All the lines below need to be transcribed exactly. Pictures get left out.

Dataset excerpts
◇ ◇ ◇ ◇

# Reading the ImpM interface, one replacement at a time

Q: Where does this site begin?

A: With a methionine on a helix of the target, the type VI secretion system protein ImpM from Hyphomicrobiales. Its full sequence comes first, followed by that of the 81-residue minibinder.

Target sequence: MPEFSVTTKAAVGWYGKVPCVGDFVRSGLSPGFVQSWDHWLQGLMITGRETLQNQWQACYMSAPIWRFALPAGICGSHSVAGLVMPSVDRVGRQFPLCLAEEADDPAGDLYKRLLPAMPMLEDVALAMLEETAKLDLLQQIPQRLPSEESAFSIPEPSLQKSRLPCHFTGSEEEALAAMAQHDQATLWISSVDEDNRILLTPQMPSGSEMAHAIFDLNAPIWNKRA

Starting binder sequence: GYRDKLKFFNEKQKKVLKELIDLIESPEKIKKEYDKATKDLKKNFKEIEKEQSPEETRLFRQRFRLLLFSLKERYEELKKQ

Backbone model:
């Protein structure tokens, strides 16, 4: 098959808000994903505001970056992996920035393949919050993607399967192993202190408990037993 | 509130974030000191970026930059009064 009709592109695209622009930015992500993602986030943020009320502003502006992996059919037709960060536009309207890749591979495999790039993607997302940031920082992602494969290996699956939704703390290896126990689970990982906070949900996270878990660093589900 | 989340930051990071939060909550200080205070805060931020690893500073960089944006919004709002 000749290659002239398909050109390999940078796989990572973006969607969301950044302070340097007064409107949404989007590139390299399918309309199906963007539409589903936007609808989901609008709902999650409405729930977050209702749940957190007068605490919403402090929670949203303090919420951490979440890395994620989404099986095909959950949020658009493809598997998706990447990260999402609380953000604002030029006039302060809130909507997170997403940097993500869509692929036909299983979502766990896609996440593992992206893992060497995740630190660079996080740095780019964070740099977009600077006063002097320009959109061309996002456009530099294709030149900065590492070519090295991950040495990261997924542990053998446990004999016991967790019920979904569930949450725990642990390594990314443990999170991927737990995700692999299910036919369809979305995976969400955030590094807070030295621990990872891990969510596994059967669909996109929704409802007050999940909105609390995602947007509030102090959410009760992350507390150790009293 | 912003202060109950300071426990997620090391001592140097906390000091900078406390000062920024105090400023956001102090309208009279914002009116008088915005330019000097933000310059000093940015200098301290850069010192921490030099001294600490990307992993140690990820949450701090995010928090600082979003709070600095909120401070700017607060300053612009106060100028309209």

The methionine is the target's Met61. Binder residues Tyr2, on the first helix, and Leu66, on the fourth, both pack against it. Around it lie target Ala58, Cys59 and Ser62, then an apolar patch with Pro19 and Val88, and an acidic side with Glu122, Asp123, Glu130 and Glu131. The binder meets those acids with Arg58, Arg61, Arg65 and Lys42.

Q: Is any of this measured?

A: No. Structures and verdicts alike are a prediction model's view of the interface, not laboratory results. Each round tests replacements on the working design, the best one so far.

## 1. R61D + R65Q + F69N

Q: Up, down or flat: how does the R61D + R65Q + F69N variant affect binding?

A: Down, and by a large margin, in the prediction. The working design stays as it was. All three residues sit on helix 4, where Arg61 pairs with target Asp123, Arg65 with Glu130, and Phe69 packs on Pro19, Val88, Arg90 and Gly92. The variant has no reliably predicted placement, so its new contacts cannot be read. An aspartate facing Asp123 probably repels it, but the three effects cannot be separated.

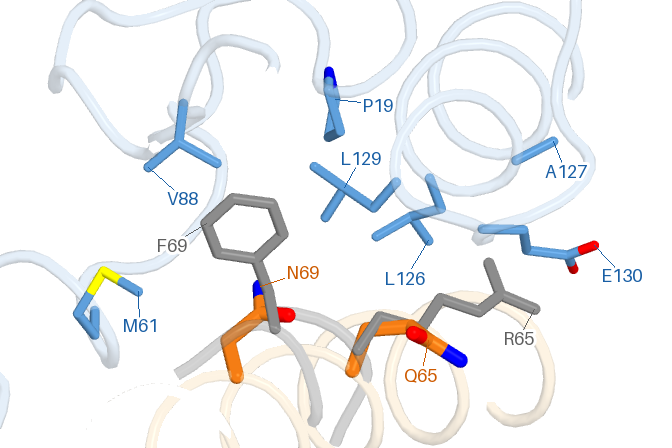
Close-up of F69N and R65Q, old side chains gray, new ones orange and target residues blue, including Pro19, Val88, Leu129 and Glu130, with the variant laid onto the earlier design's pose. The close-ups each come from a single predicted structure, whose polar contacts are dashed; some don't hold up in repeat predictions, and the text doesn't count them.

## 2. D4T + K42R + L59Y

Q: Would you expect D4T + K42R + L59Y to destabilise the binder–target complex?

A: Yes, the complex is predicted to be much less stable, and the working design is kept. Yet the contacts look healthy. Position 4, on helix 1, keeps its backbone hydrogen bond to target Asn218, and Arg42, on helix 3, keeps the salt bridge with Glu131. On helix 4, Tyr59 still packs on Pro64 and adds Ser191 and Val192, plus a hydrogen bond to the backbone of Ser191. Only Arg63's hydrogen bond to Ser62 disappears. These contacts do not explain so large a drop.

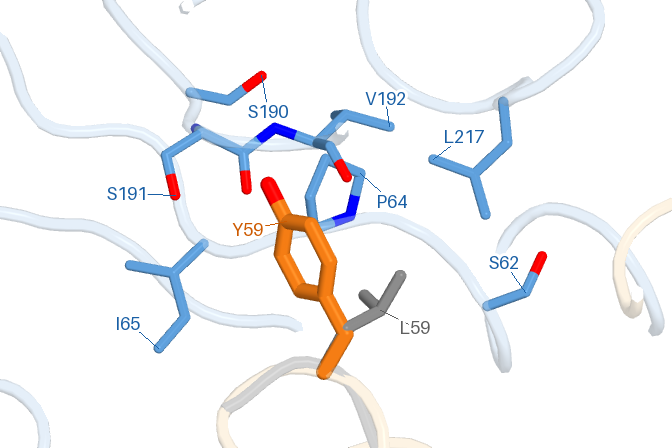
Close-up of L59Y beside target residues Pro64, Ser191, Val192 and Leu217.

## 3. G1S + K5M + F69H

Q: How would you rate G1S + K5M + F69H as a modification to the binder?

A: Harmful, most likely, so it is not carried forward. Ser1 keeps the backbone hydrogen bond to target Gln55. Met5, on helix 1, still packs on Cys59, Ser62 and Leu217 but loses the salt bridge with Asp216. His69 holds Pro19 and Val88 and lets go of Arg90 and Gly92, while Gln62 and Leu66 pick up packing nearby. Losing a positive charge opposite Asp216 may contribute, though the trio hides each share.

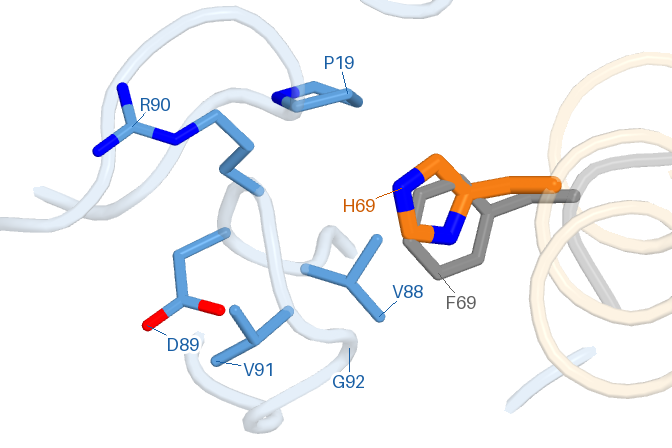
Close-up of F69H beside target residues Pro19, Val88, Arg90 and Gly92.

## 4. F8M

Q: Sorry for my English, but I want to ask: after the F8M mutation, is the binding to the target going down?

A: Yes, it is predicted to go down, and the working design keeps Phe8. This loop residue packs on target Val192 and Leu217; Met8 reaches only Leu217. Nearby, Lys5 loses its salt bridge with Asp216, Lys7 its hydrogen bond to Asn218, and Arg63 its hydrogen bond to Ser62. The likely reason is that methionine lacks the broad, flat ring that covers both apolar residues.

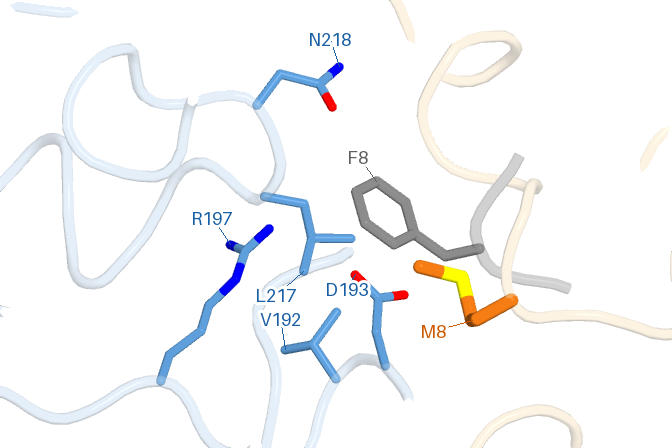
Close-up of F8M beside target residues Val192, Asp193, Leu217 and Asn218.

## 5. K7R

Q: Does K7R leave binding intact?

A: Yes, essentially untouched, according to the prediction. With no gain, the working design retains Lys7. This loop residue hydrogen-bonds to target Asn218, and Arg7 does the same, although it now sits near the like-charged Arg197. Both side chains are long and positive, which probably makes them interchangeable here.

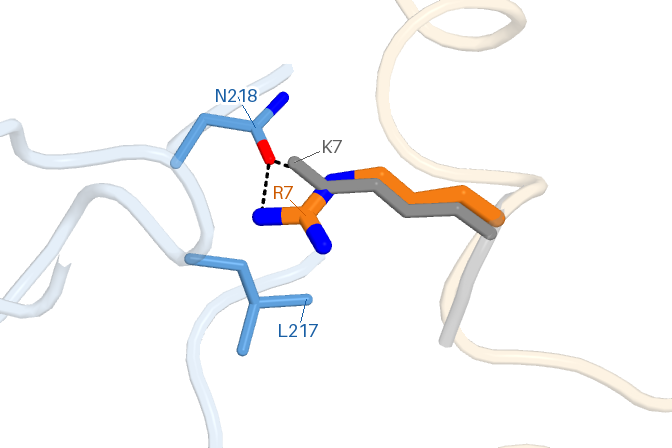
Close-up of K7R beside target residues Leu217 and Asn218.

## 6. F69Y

◇ ◇ ◇ ◇

* [SOLUTION TO THE PROBLEM]:
# Reading the ImpM interface, one replacement at a time

Q: Where does this site begin?

A: With a methionine on a helix of the target, the type VI secretion system protein ImpM from Hyphomicrobiales. Its full sequence comes first, followed by that of the 81-residue minibinder.

Target sequence: MPEFSVTTKAAVGWYGKVPCVGDFVRSGLSPGFVQSWDHWLQGLMITGRETLQNQWQACYMSAPIWRFALPAGICGSHSVAGLVMPSVDRVGRQFPLCLAEEADDPAGDLYKRLLPAMPMLEDVALAMLEETAKLDLLQQIPQRLPSEESAFSIPEPSLQKSRLPCHFTGSEEEALAAMAQHDQATLWISSVDEDNRILLTPQMPSGSEMAHAIFDLNAPIWNKRA

Starting binder sequence: GYRDKLKFFNEKQKKVLKELIDLIESPEKIKKEYDKATKDLKKNFKEIEKEQSPEETRLFRQRFRLLLFSLKERYEELKKQ

Backbone model:
């Protein structure tokens, strides 16, 4: 098959808000994903505001970056992996920035393949919050993607399967192993202190408990037993 | 509130974030000191970026930059009064 009709592109695209622009930015992500993602986030943020009320502003502006992996059919037709960060536009309207890749591979495999790039993607997302940031920082992602494969290996699956939704703390290896126990689970990982906070949900996270878990660093589900 | 989340930051990071939060909550200080205070805060931020690893500073960089944006919004709002 000749290659002239398909050109390999940078796989990572973006969607969301950044302070340097007064409107949404989007590139390299399918309309199906963007539409589903936007609808989901609008709902999650409405729930977050209702749940957190007068605490919403402090929670949203303090919420951490979440890395994620989404099986095909959950949020658009493809598997998706990447990260999402609380953000604002030029006039302060809130909507997170997403940097993500869509692929036909299983979502766990896609996440593992992206893992060497995740630190660079996080740095780019964070740099977009600077006063002097320009959109061309996002456009530099294709030149900065590492070519090295991950040495990261997924542990053998446990004999016991967790019920979904569930949450725990642990390594990314443990999170991927737990995700692999299910036919369809979305995976969400955030590094807070030295621990990872891990969510596994059967669909996109929704409802007050999940909105609390995602947007509030102090959410009760992350507390150790009293 | 912003202060109950300071426990997620090391001592140097906390000091900078406390000062920024105090400023956001102090309208009279914002009116008088915005330019000097933000310059000093940015200098301290850069010192921490030099001294600490990307992993140690990820949450701090995010928090600082979003709070600095909120401070700017607060300053612009106060100028309209």

The methionine is the target's Met61. Binder residues Tyr2, on the first helix, and Leu66, on the fourth, both pack against it. Around it lie target Ala58, Cys59 and Ser62, then an apolar patch with Pro19 and Val88, and an acidic side with Glu122, Asp123, Glu130 and Glu131. The binder meets those acids with Arg58, Arg61, Arg65 and Lys42.

Q: Is any of this measured?

A: No. Structures and verdicts alike are a prediction model's view of the interface, not laboratory results. Each round tests replacements on the working design, the best one so far.

## 1. R61D + R65Q + F69N

Q: Up, down or flat: how does the R61D + R65Q + F69N variant affect binding?

A: Down, and by a large margin, in the prediction. The working design stays as it was. All three residues sit on helix 4, where Arg61 pairs with target Asp123, Arg65 with Glu130, and Phe69 packs on Pro19, Val88, Arg90 and Gly92. The variant has no reliably predicted placement, so its new contacts cannot be read. An aspartate facing Asp123 probably repels it, but the three effects cannot be separated.

Close-up of F69N and R65Q, old side chains gray, new ones orange and target residues blue, including Pro19, Val88, Leu129 and Glu130, with the variant laid onto the earlier design's pose. The close-ups each come from a single predicted structure, whose polar contacts are dashed; some don't hold up in repeat predictions, and the text doesn't count them.

## 2. D4T + K42R + L59Y

Q: Would you expect D4T + K42R + L59Y to destabilise the binder–target complex?

A: Yes, the complex is predicted to be much less stable, and the working design is kept. Yet the contacts look healthy. Position 4, on helix 1, keeps its backbone hydrogen bond to target Asn218, and Arg42, on helix 3, keeps the salt bridge with Glu131. On helix 4, Tyr59 still packs on Pro64 and adds Ser191 and Val192, plus a hydrogen bond to the backbone of Ser191. Only Arg63's hydrogen bond to Ser62 disappears. These contacts do not explain so large a drop.

Close-up of L59Y beside target residues Pro64, Ser191, Val192 and Leu217.

## 3. G1S + K5M + F69H

Q: How would you rate G1S + K5M + F69H as a modification to the binder?

A: Harmful, most likely, so it is not carried forward. Ser1 keeps the backbone hydrogen bond to target Gln55. Met5, on helix 1, still packs on Cys59, Ser62 and Leu217 but loses the salt bridge with Asp216. His69 holds Pro19 and Val88 and lets go of Arg90 and Gly92, while Gln62 and Leu66 pick up packing nearby. Losing a positive charge opposite Asp216 may contribute, though the trio hides each share.

Close-up of F69H beside target residues Pro19, Val88, Arg90 and Gly92.

## 4. F8M

Q: Sorry for my English, but I want to ask: after the F8M mutation, is the binding to the target going down?

A: Yes, it is predicted to go down, and the working design keeps Phe8. This loop residue packs on target Val192 and Leu217; Met8 reaches only Leu217. Nearby, Lys5 loses its salt bridge with Asp216, Lys7 its hydrogen bond to Asn218, and Arg63 its hydrogen bond to Ser62. The likely reason is that methionine lacks the broad, flat ring that covers both apolar residues.

Close-up of F8M beside target residues Val192, Asp193, Leu217 and Asn218.

## 5. K7R

Q: Does K7R leave binding intact?

A: Yes, essentially untouched, according to the prediction. With no gain, the working design retains Lys7. This loop residue hydrogen-bonds to target Asn218, and Arg7 does the same, although it now sits near the like-charged Arg197. Both side chains are long and positive, which probably makes them interchangeable here.

Close-up of K7R beside target residues Leu217 and Asn218.

## 6. F69Y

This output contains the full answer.